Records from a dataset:
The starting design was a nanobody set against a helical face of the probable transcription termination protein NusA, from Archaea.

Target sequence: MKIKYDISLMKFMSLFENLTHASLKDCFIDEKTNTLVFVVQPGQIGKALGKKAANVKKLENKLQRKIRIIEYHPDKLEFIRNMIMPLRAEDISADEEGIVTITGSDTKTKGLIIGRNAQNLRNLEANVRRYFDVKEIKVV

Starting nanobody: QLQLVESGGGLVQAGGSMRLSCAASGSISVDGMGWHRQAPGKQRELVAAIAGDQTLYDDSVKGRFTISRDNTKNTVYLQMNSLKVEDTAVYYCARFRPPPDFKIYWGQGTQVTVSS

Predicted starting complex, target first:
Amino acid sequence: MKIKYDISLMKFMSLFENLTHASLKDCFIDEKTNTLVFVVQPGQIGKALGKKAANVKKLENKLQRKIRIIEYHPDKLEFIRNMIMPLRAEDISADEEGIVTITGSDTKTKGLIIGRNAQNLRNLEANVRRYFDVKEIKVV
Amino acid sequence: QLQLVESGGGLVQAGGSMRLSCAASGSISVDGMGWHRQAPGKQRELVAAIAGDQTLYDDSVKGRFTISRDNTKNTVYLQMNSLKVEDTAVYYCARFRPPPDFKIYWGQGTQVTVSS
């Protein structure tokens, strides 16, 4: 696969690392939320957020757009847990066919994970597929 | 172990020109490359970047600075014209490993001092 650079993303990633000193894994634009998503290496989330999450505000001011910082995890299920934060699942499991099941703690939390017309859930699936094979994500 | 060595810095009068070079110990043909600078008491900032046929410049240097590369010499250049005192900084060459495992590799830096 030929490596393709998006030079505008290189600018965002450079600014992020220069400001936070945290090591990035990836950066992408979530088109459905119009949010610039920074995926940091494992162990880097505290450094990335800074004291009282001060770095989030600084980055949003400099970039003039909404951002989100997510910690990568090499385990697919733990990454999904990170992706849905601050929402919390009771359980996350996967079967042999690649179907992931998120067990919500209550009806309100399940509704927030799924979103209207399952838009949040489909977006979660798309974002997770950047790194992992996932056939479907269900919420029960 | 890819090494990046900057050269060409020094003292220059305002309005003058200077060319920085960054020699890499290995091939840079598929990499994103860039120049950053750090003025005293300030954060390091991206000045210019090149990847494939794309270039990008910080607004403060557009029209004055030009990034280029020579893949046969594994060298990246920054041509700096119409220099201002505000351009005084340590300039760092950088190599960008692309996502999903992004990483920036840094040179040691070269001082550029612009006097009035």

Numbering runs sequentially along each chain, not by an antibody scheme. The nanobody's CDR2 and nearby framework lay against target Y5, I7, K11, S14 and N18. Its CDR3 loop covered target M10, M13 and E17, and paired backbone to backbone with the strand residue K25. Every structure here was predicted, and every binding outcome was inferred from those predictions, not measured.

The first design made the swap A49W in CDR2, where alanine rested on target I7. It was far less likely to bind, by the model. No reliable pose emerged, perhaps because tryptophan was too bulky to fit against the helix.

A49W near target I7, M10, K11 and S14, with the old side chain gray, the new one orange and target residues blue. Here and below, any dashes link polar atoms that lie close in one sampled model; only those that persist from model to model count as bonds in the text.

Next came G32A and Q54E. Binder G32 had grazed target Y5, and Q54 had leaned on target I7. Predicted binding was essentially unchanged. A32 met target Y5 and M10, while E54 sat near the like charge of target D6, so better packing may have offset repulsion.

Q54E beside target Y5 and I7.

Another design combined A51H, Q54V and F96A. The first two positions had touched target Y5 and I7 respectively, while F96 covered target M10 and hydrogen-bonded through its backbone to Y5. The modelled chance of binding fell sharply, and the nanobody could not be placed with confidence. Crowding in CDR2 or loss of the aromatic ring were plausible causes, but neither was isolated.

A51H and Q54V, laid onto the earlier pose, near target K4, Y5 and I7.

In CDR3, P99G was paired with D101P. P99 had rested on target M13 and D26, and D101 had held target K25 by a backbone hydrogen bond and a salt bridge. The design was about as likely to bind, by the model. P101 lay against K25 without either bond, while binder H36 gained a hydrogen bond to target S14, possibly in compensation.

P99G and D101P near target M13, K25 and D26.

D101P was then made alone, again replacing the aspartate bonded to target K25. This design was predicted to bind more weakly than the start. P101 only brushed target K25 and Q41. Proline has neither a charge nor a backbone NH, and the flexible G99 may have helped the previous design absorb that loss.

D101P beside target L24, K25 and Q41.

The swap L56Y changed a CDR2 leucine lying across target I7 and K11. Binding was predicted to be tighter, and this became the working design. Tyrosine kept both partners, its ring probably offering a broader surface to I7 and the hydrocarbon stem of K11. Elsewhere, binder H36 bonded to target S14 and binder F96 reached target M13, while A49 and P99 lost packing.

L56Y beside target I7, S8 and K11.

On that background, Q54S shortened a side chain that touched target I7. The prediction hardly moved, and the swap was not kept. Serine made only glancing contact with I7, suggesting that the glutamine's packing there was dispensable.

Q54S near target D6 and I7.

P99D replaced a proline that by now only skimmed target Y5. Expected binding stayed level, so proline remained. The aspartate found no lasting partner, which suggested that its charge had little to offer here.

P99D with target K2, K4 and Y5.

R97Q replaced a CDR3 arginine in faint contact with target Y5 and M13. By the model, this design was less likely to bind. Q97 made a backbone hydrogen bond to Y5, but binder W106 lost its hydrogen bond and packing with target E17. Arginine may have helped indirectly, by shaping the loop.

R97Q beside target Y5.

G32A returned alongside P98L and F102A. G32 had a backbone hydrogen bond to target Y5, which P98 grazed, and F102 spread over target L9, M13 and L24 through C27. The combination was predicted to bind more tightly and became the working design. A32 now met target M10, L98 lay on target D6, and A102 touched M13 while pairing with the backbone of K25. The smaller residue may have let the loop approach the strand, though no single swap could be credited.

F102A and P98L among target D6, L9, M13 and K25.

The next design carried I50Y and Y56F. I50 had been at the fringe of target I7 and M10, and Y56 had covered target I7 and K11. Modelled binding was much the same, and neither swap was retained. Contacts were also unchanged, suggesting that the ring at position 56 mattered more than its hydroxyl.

---

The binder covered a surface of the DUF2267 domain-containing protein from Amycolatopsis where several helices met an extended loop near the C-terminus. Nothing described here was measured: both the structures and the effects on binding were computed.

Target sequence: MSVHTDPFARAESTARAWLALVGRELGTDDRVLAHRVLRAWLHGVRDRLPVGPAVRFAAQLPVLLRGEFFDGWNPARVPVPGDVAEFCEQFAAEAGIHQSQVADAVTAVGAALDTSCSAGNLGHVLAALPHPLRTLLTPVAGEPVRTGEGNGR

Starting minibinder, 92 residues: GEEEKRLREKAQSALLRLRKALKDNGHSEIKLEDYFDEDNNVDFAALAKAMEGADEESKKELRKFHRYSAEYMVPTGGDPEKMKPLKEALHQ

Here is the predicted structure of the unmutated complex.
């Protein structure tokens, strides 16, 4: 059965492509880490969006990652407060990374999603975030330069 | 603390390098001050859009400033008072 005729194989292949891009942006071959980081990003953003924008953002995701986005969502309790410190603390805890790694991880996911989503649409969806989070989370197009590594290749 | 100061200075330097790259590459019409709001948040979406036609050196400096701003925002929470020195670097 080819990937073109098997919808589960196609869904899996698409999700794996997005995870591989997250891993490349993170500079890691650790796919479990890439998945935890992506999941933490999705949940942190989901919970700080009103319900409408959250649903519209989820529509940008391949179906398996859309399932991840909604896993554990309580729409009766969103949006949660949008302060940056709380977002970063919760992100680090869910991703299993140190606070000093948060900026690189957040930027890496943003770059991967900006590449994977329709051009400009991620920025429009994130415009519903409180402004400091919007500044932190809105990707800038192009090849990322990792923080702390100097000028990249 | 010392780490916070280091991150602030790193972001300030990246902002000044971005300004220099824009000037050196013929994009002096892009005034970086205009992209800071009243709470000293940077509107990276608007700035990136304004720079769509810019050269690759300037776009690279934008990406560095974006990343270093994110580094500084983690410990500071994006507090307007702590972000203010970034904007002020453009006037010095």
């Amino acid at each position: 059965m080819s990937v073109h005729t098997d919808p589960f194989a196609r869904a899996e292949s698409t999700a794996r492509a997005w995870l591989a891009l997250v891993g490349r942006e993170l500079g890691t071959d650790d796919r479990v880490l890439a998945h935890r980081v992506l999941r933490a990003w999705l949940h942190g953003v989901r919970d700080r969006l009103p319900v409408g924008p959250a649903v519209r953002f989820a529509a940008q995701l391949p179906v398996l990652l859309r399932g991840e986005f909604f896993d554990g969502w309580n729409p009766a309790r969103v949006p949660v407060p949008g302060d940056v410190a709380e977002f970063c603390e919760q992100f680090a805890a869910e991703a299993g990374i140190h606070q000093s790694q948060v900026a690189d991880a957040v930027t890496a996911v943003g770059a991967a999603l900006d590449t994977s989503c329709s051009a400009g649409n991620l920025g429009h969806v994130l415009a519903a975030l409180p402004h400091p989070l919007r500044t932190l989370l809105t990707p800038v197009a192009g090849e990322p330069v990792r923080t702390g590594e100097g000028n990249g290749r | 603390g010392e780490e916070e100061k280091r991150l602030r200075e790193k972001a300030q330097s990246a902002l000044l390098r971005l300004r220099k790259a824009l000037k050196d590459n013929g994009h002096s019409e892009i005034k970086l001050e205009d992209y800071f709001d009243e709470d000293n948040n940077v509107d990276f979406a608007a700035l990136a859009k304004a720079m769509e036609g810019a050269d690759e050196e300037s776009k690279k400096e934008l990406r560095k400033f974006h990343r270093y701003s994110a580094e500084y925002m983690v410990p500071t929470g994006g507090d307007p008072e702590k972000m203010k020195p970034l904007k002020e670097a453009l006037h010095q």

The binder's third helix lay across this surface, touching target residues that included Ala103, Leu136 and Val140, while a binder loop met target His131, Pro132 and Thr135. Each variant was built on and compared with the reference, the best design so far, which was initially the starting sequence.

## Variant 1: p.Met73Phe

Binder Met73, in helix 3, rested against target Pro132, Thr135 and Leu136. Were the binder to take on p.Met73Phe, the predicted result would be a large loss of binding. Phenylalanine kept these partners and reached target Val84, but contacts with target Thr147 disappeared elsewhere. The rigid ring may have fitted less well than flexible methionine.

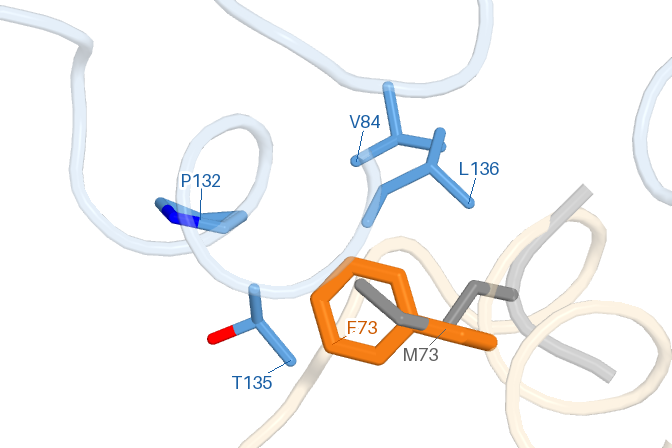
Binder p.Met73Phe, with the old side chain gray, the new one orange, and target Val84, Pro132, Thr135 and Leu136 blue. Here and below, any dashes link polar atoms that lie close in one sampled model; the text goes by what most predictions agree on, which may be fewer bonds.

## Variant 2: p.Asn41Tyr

What is expected: Please go through the data and copy each line containing the word "QLQLVESGGGLVQAGGSMRLSCAASGSISVDGMGWHRQAPGKQRELVAAIAGDQTLYDDSVKGRFTISRDNTKNTVYLQMNSLKVEDTAVYYCARFRPPPDFKIYWGQGTQVTVSS".

Response below:
Starting nanobody: QLQLVESGGGLVQAGGSMRLSCAASGSISVDGMGWHRQAPGKQRELVAAIAGDQTLYDDSVKGRFTISRDNTKNTVYLQMNSLKVEDTAVYYCARFRPPPDFKIYWGQGTQVTVSS
Amino acid sequence: QLQLVESGGGLVQAGGSMRLSCAASGSISVDGMGWHRQAPGKQRELVAAIAGDQTLYDDSVKGRFTISRDNTKNTVYLQMNSLKVEDTAVYYCARFRPPPDFKIYWGQGTQVTVSS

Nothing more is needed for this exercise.